On my 30th Birthday, I wrote the first sentence to the new novel... and wrote and wrote and wrote. I had three main characters in this new book: Julianna and two brothers. Everyone love the brothers. Not so many people were into Julianna. That really irked me. I was really into Julianna, and felt other people should be too. She's the focus of the whole thing after all. I rewrote and rewrote and rewrote... and still was having problems with her.
Then, many years and a BA in Creative Writing later, I finally figured out what the issue with Julianna was and why people weren't engaging with her as much. Those first drafts all began with her as the Lord Morigahn. She'd think back to the time before, but the reader doesnt' really get to experience the "before and after" of her journey. Even during the journy, I kind of already new where she was going to end up, and so I put a lot of that character into her early personality. But, in my defense, I was still learning how to craft engaging fiction and was still getting a handle on this developing characters thing.

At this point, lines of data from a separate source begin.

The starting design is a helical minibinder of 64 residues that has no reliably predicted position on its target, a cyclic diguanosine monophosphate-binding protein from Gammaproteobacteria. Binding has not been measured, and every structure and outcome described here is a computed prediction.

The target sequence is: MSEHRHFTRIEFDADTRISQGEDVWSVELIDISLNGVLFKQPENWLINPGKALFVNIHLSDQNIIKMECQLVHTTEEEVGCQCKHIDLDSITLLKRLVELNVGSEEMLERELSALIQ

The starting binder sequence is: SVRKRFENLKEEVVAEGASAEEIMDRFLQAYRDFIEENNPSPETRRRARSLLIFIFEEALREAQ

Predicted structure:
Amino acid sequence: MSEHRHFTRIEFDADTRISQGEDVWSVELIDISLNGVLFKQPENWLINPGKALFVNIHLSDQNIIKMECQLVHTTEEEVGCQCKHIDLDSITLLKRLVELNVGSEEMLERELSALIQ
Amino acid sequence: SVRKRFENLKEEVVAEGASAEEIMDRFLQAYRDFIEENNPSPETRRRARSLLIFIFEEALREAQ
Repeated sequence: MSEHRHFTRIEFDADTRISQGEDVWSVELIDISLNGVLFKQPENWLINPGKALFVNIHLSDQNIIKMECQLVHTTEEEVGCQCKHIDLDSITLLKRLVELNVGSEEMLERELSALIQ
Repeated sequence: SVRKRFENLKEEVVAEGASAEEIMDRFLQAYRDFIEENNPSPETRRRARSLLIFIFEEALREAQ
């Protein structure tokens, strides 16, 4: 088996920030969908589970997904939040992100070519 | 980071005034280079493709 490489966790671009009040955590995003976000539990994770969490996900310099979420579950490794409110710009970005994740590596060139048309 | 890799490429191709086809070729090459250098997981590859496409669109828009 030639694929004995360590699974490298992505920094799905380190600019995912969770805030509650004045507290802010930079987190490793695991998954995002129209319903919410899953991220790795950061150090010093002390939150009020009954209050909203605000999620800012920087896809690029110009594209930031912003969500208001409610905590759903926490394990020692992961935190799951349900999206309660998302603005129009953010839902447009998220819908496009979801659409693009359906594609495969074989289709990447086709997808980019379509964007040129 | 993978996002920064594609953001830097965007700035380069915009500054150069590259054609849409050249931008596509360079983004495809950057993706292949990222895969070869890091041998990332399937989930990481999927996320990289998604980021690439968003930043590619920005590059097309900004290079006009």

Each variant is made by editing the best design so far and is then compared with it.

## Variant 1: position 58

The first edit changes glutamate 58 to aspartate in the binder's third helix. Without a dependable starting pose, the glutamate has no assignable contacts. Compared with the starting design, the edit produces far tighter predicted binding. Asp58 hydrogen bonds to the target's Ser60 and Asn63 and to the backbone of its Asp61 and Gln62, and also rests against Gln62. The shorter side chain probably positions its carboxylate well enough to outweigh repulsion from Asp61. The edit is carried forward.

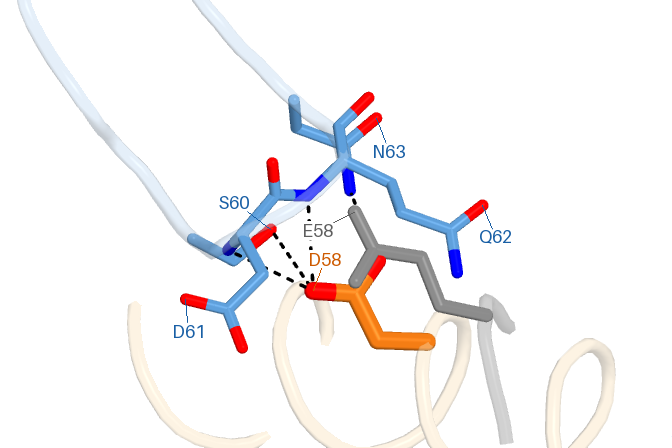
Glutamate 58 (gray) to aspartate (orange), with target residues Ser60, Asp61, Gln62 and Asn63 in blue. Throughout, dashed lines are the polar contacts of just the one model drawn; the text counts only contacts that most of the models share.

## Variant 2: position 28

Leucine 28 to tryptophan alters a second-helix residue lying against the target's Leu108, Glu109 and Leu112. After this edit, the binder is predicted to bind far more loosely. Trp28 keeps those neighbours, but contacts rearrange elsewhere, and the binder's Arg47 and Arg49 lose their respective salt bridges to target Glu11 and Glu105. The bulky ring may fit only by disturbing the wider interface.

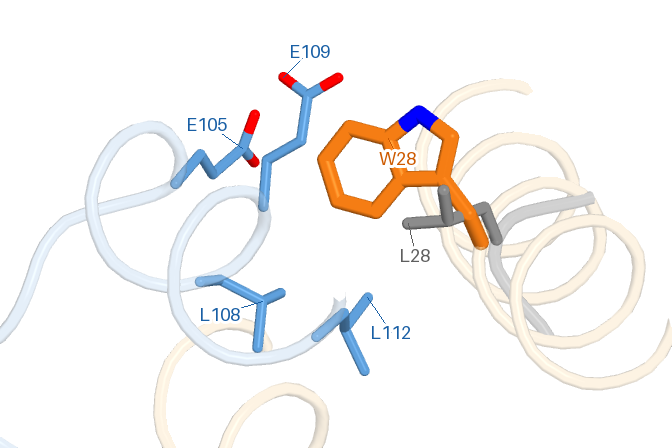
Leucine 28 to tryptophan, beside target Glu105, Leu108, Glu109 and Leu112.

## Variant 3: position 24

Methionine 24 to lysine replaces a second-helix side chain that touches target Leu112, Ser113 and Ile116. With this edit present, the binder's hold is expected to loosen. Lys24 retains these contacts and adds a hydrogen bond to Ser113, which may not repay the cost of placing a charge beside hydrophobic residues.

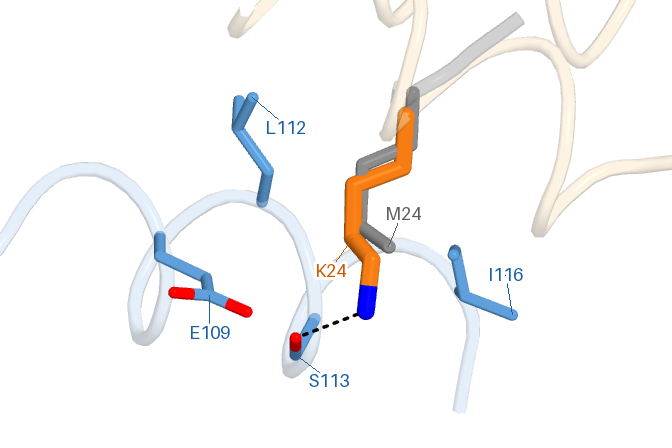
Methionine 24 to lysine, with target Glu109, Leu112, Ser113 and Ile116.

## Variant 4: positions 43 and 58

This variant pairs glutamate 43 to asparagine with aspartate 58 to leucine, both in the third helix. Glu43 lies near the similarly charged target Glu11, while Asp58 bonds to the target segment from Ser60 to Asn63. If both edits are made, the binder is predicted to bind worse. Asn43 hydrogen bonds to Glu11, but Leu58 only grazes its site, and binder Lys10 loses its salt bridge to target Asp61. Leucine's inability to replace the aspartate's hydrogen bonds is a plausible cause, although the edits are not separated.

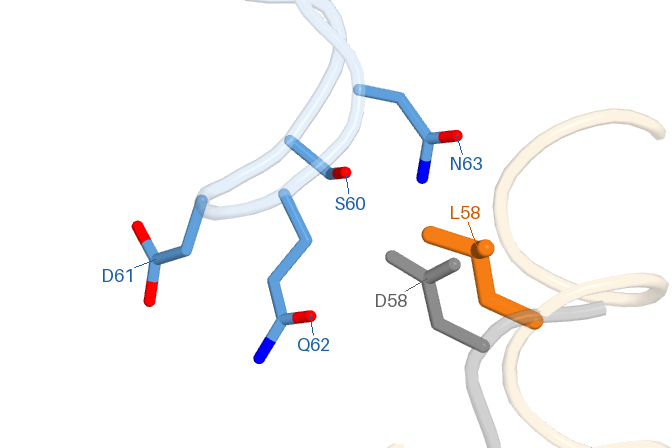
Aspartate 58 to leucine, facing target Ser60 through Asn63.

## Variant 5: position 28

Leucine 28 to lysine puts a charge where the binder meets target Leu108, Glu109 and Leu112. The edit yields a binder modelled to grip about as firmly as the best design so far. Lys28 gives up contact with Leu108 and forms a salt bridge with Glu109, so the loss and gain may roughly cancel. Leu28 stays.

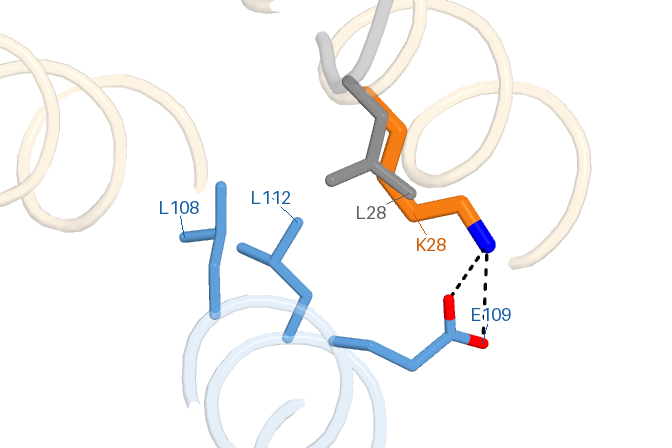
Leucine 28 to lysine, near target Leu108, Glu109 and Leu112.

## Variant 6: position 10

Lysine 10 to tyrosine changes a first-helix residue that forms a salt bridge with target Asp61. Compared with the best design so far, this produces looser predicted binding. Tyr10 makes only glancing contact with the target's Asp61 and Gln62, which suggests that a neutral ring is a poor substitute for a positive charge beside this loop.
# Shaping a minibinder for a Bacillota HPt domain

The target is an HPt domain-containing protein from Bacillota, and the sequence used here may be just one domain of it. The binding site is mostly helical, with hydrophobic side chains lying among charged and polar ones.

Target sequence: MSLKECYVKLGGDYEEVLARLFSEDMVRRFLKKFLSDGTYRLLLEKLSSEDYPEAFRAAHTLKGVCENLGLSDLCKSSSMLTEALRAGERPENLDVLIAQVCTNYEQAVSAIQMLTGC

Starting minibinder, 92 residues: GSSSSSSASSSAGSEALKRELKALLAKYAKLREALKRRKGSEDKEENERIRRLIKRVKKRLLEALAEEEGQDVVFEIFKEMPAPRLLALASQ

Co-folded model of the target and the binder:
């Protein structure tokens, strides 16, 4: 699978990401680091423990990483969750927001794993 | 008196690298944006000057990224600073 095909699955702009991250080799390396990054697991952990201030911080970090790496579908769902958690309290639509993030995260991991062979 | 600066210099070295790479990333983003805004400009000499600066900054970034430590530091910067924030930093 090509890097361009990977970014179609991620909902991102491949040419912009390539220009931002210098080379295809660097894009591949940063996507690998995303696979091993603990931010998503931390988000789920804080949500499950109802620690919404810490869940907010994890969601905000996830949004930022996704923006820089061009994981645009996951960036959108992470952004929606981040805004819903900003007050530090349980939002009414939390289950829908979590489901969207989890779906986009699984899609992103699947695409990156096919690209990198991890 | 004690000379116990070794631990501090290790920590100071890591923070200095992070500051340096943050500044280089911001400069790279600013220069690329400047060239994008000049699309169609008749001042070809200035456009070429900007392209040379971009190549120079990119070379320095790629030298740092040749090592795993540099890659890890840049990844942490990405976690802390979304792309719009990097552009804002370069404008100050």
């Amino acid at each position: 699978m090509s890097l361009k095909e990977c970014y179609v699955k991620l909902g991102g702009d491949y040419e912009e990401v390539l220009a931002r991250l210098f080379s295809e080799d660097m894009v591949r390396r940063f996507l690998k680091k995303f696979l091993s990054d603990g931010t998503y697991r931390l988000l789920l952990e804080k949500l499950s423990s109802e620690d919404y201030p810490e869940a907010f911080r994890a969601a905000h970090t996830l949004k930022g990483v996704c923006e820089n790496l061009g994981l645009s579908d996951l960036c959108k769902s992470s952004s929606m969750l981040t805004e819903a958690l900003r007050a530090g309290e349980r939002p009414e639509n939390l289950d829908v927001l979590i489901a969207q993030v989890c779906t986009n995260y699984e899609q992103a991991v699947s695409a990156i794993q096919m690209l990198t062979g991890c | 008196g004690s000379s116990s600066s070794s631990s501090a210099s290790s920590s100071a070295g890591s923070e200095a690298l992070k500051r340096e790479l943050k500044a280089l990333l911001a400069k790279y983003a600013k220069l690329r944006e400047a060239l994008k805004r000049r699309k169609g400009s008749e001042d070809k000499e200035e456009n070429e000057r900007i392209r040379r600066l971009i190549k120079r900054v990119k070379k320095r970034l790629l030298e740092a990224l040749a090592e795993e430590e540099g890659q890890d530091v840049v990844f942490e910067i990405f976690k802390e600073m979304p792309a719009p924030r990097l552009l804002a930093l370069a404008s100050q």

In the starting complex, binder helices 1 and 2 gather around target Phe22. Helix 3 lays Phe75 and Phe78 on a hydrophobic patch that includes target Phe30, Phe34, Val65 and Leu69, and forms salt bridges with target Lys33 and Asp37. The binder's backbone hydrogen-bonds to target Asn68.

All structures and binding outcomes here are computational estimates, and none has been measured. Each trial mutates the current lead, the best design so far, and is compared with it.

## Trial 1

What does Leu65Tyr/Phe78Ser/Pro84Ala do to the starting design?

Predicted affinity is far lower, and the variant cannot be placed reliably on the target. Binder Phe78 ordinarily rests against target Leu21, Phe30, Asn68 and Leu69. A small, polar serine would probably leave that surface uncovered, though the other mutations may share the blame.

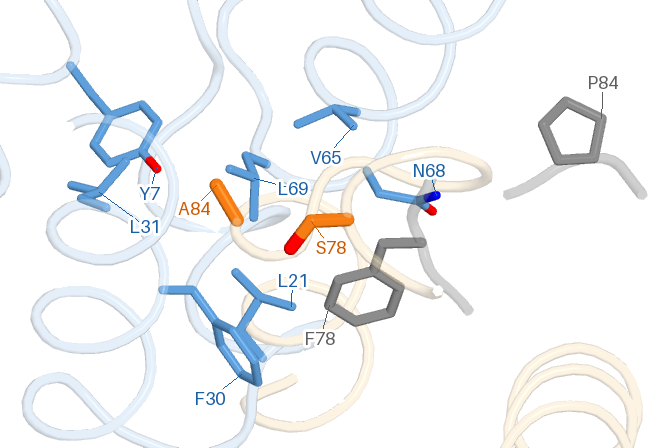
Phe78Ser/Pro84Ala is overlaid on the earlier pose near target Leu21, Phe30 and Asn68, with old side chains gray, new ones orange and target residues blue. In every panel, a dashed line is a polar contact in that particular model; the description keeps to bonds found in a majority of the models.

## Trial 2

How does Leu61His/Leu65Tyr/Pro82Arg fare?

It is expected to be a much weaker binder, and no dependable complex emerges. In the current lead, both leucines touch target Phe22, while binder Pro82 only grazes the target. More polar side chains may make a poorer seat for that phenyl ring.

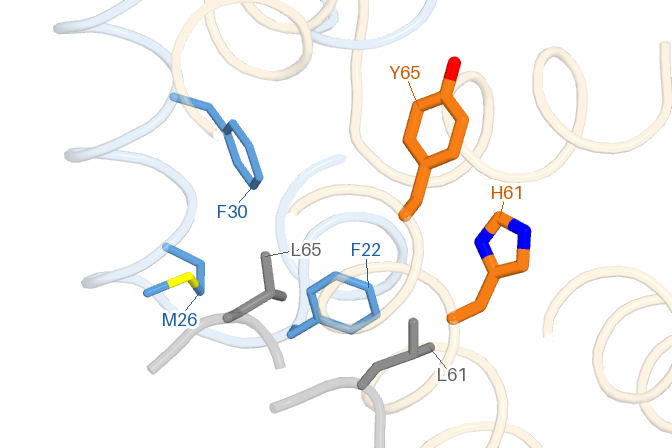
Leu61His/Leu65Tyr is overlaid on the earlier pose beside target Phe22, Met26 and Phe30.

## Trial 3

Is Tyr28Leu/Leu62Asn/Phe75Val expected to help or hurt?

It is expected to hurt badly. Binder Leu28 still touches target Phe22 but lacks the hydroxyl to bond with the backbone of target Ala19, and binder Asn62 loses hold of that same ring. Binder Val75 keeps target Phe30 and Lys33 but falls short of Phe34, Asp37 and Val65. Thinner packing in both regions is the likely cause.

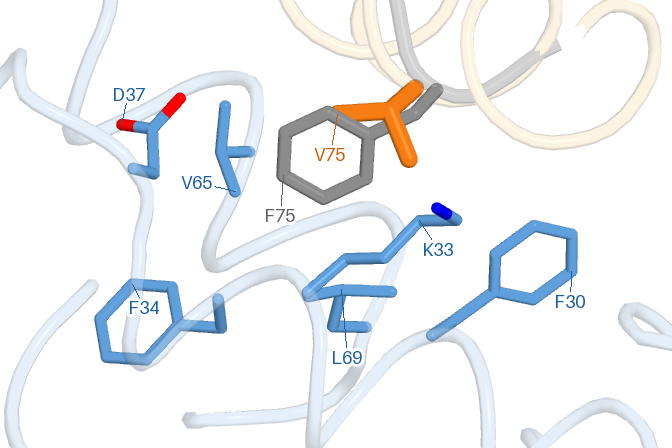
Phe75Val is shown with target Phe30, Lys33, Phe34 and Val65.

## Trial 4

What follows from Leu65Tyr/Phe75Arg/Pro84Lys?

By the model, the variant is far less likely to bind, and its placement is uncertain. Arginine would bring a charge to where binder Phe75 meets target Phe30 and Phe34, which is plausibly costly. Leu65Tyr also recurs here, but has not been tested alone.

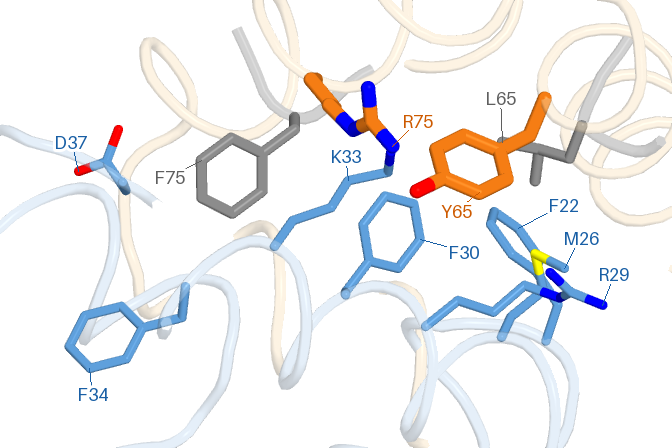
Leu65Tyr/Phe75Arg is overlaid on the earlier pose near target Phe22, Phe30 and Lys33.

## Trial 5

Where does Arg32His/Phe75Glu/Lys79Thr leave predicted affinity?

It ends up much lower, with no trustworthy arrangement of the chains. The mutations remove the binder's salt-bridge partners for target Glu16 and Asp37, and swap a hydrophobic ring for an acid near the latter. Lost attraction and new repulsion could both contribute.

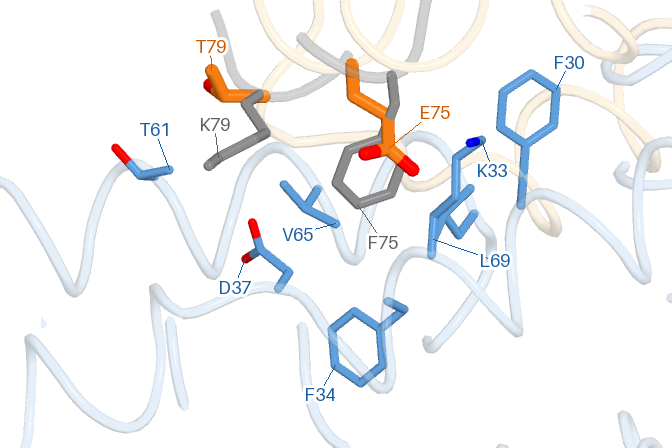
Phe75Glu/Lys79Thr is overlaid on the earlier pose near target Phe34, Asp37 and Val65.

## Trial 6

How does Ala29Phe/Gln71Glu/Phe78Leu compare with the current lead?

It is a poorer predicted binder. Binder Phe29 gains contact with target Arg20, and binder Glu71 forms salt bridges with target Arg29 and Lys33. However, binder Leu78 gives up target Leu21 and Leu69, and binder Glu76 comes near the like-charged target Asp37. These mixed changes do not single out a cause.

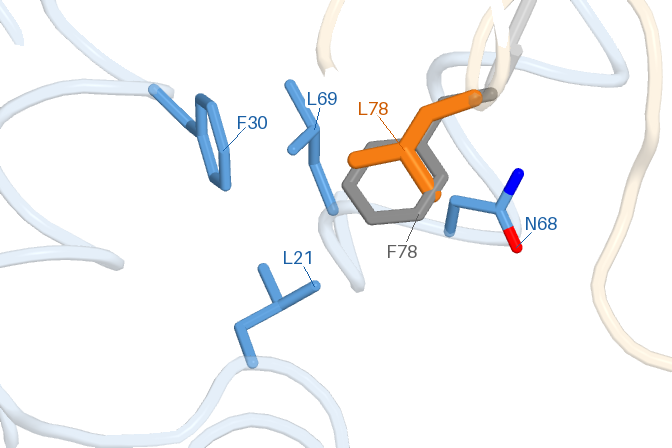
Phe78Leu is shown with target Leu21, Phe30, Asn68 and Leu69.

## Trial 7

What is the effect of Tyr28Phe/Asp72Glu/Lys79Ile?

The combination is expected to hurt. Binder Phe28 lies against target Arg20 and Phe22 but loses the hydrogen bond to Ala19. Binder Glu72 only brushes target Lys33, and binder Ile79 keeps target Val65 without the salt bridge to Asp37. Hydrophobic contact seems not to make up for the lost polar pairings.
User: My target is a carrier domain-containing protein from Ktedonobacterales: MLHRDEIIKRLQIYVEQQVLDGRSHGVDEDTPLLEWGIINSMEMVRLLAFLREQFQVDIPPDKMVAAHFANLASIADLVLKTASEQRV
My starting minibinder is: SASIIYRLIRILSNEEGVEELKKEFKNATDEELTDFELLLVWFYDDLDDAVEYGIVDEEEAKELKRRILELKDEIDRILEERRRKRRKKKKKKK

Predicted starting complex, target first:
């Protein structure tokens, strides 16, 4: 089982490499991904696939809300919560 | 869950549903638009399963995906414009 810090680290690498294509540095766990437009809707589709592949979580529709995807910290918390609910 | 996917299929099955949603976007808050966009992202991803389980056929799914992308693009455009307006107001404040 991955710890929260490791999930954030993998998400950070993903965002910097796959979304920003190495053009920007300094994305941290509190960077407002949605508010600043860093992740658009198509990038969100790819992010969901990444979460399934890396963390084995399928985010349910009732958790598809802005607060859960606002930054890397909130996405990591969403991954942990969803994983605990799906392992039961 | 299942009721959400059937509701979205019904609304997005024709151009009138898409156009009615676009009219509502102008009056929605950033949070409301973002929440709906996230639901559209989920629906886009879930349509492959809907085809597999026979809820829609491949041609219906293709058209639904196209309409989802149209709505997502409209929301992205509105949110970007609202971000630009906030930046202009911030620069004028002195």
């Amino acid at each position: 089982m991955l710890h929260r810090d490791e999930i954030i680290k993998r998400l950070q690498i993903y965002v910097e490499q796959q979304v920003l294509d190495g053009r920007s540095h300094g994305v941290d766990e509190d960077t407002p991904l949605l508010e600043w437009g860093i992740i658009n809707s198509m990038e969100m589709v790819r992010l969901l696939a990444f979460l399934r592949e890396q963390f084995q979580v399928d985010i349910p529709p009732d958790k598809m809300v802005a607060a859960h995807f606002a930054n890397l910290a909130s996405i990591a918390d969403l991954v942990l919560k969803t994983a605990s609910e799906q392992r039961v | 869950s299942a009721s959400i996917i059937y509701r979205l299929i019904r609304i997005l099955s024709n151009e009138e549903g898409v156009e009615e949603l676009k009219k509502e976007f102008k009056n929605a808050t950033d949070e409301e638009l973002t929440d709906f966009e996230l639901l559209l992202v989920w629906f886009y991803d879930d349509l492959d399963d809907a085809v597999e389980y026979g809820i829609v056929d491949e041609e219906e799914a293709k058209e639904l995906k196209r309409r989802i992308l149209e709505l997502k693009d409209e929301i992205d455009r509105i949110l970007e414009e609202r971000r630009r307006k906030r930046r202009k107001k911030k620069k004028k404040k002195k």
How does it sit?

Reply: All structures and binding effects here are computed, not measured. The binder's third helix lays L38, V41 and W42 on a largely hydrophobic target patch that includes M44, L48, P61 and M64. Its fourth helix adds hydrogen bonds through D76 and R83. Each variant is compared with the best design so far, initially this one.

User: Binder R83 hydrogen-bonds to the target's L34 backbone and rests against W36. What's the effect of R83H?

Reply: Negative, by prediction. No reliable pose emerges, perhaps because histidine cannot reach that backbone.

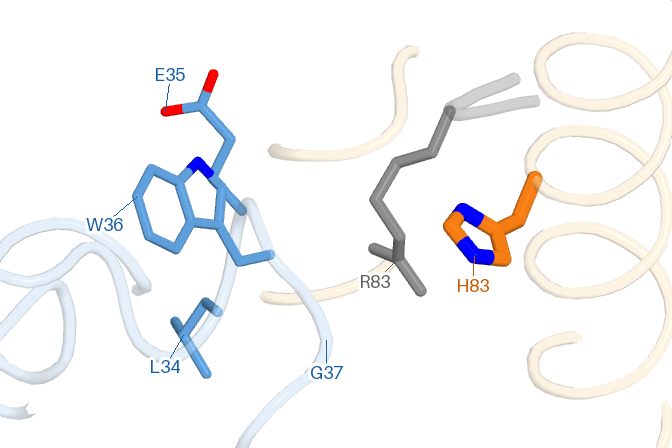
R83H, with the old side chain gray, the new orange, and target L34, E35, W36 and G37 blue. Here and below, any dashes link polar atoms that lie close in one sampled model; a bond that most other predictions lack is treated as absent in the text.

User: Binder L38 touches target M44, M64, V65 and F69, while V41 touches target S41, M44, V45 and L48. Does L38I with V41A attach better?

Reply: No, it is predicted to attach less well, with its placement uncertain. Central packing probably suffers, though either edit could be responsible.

So, for First Chosen, I had to go back to before what I thought of as the beginning of my story. It was almost as if Julianna grabbed me, sat me down, and told me, "Start here you idiot. This is the part of my story people need to read." So I did. She was right. And now, as challenging as she is to write (more than any other character I've ever written, Julianna likes to wander away from what I thought I had planned out) I also love and adore her. Not because she's my dream girl. No, my dream girl is in another book, but I'm not telling which one. I love and adore Julianna because she's become a force of her own. I can feel when she's exerting her will over the story and making her own choices. It doesn't happen very often, because for the most part, we're both on board where the story is going, but every once in a while, I realize that I'm not writing Julianna any more - this realization usually comes after I'm staring at the computer screen for a half an hour or so in the middle of a scene, thinking to myslef, "I know what I want, but it's not happening." Once I let go of that want, Julianna comes alive again and we're off and running.